Looking back on it, nearly all the best rides Eve had since that early Canadian debacle have been guided by someone who already knew the territory.

My map-reading skills may have improved since 1967, but there’s still no substitute for local talent, be it Gil Nickel showing us his favorite roads through the Ozarks, my Ducati dealer friend Bob Smith guiding a bunch of us down the true path of curvaceousness through southern Pennsylvania, or the folks from Edelweiss or Beech Tours leading a pack of sportbikes through the Alps or New Zealand.

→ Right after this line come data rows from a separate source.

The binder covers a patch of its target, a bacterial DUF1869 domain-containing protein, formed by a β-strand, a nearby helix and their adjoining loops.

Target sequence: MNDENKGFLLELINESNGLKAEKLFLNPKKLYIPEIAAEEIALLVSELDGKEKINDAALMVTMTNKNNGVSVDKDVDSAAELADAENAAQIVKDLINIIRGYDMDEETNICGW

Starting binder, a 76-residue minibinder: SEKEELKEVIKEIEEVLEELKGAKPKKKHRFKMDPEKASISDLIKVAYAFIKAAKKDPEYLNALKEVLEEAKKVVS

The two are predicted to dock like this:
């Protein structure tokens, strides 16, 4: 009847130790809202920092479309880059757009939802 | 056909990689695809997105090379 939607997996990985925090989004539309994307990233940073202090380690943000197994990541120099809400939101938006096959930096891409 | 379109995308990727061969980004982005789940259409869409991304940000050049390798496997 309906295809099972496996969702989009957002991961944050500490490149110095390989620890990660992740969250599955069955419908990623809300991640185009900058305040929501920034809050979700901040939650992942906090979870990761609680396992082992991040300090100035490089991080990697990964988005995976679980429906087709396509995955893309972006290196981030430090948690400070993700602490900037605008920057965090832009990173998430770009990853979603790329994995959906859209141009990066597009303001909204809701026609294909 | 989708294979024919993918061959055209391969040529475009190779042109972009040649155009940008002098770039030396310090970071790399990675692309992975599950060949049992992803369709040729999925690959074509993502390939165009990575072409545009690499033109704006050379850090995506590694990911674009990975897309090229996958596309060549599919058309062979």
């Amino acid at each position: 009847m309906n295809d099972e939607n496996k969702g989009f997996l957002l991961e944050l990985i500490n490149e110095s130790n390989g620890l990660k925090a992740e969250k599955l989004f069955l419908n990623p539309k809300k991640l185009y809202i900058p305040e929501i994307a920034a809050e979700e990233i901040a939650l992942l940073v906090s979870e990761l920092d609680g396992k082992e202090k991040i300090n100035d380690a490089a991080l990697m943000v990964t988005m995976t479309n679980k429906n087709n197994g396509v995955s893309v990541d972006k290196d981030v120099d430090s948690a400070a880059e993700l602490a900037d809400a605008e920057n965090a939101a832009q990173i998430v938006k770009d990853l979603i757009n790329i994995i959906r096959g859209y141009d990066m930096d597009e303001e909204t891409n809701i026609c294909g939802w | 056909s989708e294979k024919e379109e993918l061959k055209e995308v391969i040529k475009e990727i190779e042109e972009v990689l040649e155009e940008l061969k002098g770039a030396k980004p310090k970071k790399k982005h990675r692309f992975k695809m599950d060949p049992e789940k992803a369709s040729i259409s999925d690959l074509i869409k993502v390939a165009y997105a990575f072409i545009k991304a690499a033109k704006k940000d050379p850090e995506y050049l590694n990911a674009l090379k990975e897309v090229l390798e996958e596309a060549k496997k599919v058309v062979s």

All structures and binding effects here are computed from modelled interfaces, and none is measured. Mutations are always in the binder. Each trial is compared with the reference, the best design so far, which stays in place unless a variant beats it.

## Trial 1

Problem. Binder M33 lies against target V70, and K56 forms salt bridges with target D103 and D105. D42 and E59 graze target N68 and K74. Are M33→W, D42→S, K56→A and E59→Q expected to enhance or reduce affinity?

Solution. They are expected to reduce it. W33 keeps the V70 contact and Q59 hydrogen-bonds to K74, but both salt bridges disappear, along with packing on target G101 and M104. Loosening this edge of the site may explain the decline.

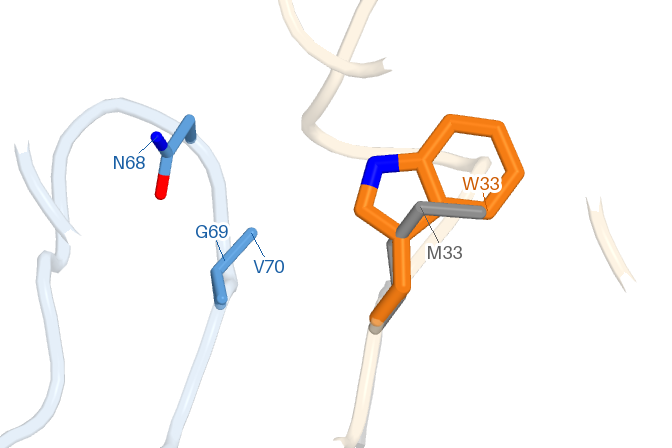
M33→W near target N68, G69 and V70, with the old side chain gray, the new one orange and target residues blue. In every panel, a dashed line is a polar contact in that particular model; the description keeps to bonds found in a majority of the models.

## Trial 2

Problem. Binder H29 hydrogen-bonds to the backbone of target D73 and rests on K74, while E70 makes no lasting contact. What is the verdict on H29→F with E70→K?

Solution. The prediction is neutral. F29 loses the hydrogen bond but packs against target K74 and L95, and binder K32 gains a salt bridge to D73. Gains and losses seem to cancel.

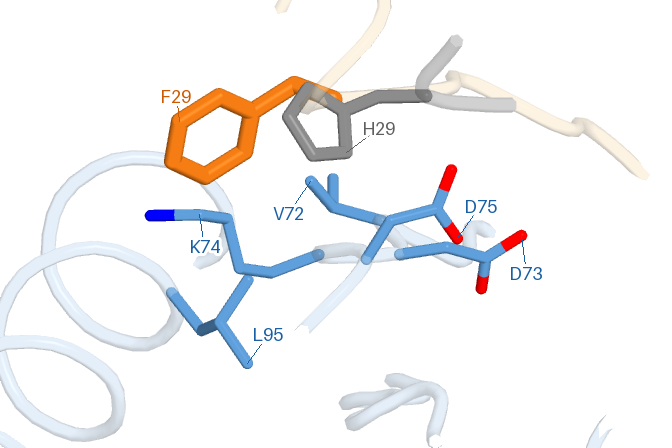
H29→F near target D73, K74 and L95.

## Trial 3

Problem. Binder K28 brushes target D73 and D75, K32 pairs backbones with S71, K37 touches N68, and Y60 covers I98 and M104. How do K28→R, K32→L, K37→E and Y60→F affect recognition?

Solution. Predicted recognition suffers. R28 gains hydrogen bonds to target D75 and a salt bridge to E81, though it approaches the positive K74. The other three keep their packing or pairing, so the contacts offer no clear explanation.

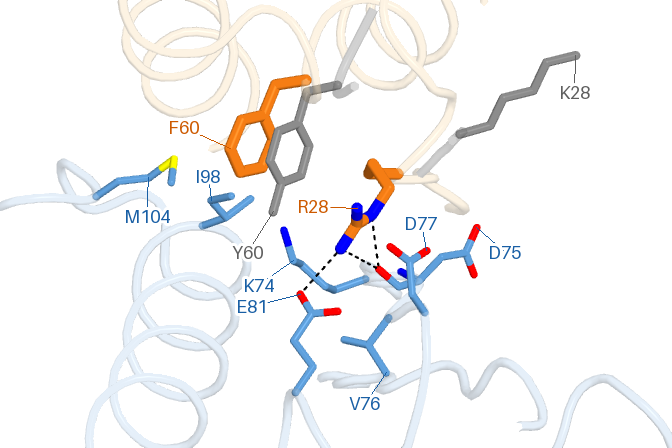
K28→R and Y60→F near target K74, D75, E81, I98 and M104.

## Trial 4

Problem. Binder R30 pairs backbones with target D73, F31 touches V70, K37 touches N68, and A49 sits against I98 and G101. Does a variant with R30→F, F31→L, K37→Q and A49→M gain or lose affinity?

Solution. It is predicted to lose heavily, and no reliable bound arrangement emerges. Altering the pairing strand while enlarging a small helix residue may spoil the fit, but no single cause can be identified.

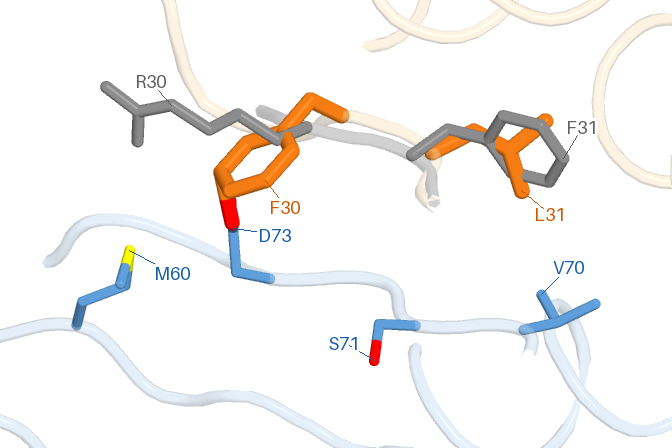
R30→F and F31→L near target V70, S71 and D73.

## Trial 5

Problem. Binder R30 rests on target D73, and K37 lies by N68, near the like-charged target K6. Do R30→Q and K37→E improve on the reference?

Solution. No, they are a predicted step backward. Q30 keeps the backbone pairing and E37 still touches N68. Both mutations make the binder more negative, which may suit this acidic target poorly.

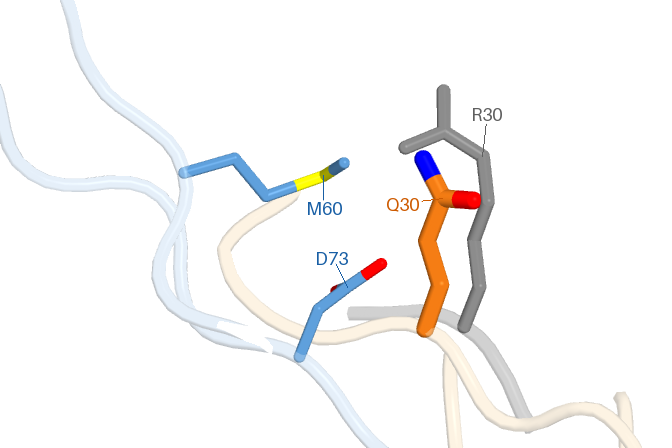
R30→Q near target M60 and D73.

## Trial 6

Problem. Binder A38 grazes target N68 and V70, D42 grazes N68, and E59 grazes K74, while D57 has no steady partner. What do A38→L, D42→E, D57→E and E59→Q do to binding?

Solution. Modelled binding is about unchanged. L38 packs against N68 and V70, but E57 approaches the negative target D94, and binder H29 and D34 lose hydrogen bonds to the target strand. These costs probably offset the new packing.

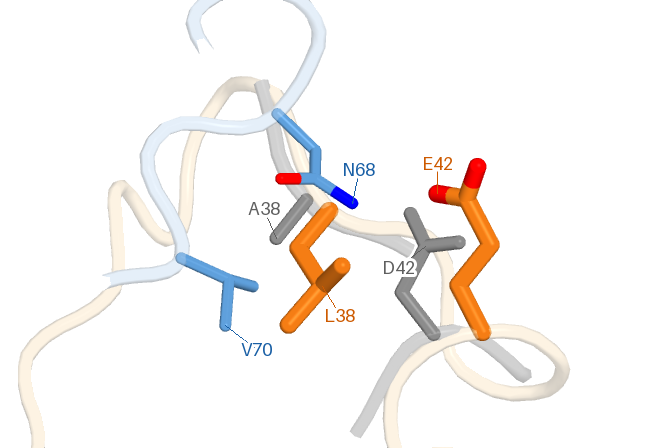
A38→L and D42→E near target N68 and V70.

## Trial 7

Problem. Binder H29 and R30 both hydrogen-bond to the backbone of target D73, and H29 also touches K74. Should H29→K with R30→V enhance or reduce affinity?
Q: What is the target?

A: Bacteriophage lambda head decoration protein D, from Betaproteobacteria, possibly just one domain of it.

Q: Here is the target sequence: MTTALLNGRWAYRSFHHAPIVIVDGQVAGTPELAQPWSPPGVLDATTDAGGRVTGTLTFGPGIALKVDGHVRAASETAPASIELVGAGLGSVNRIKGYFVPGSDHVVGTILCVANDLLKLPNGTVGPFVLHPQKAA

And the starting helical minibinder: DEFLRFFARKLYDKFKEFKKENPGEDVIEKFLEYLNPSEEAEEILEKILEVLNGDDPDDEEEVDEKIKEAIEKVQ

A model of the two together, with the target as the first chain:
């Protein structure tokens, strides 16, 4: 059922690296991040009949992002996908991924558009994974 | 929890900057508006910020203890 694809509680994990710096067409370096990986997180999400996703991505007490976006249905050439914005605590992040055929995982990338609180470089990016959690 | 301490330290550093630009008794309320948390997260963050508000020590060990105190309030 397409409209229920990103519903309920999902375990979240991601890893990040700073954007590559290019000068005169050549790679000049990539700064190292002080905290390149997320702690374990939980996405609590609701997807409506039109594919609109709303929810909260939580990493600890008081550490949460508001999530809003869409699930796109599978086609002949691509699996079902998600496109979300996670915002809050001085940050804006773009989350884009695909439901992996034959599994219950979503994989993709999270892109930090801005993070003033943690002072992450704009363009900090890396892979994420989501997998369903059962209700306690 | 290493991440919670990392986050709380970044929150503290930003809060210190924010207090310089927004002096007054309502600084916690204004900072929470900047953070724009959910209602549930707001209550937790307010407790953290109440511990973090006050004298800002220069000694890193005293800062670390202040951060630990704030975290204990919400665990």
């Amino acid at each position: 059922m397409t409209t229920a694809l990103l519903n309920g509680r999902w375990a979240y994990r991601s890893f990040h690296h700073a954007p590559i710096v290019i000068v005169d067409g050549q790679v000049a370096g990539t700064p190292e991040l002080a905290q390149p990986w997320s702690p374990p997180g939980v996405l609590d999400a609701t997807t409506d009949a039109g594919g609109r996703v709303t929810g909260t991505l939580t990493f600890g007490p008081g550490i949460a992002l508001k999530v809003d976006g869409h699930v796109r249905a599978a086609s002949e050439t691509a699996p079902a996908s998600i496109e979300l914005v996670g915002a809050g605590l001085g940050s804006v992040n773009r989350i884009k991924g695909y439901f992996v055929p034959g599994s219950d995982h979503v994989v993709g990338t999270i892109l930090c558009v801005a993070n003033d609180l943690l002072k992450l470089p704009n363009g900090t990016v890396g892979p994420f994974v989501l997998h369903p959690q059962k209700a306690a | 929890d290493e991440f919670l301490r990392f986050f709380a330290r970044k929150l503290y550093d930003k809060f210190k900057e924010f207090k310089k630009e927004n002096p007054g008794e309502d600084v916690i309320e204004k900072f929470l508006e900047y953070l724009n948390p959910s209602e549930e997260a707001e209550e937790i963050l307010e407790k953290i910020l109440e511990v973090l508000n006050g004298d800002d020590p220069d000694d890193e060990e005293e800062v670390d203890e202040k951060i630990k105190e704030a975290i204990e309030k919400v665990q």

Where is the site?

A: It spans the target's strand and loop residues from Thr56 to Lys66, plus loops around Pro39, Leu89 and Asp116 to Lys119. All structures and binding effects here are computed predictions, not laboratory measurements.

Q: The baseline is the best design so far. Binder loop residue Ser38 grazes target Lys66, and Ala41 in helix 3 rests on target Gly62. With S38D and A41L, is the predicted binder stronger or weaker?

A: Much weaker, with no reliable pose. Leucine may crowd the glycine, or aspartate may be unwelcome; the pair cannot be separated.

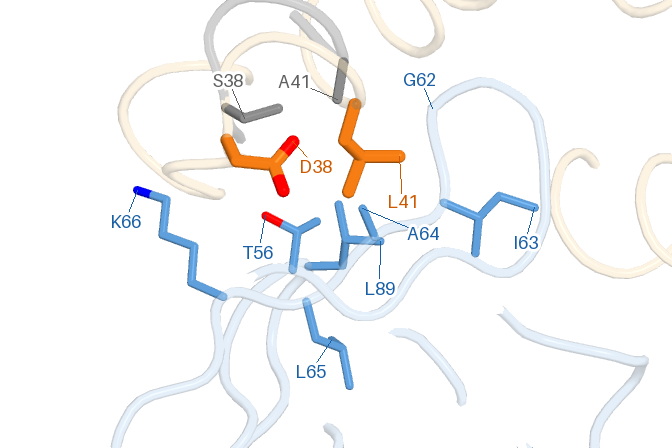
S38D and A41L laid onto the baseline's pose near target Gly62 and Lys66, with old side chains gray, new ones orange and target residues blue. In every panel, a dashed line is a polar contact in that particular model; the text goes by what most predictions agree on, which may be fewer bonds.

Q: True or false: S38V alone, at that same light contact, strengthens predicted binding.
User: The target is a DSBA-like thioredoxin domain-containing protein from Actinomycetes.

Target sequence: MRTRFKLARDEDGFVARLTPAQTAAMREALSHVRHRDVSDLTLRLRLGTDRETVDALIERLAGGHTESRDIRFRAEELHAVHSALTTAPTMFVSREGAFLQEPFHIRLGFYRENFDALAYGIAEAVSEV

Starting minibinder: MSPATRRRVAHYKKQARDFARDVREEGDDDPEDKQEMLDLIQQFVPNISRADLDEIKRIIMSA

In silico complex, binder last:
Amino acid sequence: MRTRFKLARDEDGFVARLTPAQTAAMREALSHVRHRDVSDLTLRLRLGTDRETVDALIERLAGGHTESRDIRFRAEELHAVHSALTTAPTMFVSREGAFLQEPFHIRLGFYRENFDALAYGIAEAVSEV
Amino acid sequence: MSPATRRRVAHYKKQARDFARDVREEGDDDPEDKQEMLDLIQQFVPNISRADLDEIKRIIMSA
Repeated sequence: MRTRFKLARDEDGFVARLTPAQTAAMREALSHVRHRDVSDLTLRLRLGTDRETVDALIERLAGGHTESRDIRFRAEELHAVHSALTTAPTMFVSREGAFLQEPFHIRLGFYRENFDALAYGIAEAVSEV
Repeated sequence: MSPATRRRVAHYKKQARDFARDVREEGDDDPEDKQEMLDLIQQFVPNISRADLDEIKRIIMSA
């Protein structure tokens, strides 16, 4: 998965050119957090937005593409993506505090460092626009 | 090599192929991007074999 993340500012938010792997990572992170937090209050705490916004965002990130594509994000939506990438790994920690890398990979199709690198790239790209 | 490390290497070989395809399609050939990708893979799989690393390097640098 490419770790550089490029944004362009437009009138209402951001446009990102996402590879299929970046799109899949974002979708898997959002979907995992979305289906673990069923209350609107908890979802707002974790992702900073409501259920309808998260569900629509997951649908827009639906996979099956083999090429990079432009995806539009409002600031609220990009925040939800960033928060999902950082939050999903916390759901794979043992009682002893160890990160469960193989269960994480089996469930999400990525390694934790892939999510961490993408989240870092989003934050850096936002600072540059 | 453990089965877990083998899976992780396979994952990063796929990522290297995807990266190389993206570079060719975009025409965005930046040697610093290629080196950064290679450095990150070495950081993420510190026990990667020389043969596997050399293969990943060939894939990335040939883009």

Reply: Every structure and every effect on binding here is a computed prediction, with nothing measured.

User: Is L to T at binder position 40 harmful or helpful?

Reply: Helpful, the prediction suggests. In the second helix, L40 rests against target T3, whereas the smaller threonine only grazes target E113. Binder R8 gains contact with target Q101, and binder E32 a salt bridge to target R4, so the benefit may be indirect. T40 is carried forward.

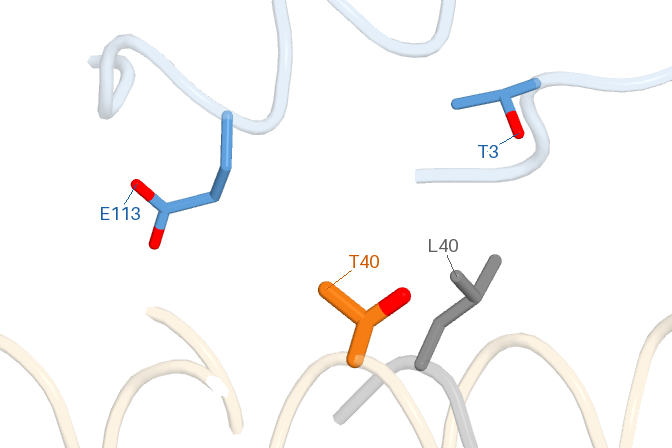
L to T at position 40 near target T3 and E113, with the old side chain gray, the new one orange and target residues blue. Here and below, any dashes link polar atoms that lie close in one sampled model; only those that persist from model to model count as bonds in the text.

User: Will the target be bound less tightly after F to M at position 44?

It seems that whether the subject is good restaurants, lodgings with charm, local beer or great motorcycle roads, you are almost always better off to put yourself in the hands of like-minded friends who are on their home turf. They carry in their heads maps of remembered pleasure and pain best avoided. Essentially, it’s a Pavlovian, conditioned rejection of boredom.

When you travel with people who ride where they live, there’s little risk of boredom, and the good times almost always show up in the cross-section of your tires.

After a good tour, a bike should not stand up by itself. And the tires, ideally, should make very poor bookends.